While normal cell death and cell creation are essential to life, inappropriate control of these processes results in either uncontrolled cell proliferation, as in cancer, or uncontrolled cell death, as in brain diseases like Alzheimer’s and muscle-wasting diseases like muscular dystrophy. With his MIRA grant, Bergmann will continue his research program’s longtime focus on understanding the genetic control of cell death and cell proliferation in cancer.
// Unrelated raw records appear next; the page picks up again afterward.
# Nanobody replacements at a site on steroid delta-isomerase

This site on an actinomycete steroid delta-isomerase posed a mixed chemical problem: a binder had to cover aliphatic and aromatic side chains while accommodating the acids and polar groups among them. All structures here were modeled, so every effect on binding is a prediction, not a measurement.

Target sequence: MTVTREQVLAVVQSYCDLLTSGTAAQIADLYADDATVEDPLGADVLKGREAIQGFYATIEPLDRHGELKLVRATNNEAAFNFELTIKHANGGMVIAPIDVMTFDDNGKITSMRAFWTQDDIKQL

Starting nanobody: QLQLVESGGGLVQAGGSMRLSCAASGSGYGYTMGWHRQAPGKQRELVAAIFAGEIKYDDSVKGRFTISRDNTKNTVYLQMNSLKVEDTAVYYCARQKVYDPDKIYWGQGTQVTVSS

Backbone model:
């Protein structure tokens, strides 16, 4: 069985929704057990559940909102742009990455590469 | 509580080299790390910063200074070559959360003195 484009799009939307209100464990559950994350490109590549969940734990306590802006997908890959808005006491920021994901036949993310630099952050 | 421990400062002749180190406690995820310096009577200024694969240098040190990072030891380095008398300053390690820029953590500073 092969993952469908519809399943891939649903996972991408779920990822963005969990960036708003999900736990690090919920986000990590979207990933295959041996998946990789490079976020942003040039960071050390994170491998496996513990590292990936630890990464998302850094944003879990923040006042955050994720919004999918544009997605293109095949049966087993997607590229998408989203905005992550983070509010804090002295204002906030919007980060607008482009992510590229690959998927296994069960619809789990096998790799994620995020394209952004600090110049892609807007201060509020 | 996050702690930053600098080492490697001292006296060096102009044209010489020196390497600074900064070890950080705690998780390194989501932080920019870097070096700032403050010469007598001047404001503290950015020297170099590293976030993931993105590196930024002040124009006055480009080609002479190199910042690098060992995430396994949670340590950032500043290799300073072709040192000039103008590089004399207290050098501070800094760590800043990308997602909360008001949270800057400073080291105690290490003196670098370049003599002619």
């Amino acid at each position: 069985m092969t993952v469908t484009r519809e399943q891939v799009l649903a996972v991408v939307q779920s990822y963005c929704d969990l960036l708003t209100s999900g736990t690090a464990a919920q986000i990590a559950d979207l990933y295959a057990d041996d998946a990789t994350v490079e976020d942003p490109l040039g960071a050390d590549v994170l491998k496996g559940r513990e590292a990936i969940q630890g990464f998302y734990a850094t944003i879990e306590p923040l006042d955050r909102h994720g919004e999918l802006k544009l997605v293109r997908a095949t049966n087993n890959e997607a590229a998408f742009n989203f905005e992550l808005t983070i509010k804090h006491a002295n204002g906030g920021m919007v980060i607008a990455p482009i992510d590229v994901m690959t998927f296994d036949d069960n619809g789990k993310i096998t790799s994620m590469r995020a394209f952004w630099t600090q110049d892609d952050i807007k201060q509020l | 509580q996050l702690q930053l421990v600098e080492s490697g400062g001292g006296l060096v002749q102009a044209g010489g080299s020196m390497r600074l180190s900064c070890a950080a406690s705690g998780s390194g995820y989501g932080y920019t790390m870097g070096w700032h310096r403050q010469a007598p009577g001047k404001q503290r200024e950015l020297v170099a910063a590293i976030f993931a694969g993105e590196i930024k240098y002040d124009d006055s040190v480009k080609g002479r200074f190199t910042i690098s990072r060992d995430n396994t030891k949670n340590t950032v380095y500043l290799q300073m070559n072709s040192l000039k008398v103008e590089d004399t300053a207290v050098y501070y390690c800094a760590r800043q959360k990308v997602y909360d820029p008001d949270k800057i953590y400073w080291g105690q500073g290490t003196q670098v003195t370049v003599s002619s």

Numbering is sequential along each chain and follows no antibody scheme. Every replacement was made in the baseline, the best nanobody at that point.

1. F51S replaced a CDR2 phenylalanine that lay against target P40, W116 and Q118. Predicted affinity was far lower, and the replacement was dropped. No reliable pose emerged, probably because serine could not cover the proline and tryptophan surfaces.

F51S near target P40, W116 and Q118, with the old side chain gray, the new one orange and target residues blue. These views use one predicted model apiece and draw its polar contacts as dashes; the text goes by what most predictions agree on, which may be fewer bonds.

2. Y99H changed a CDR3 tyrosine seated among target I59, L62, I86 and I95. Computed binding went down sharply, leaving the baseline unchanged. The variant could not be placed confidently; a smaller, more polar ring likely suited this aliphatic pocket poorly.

It will further enable him to expand his inquiries into neurodegenerative disorders in which cell death is uncontrolled.
“I’m very interested in neurodegeneration, because unlike cancer, we have too much cell death, where neurons die inappropriately,” Bergmann explained. “This is not directly covered by the MIRA, but the MIRA allows me to venture into other research areas and try things out. Maybe it won’t work and I won’t continue, but I’m no longer at risk to lose my grants by working on unrelated topics not covered by the original grants.”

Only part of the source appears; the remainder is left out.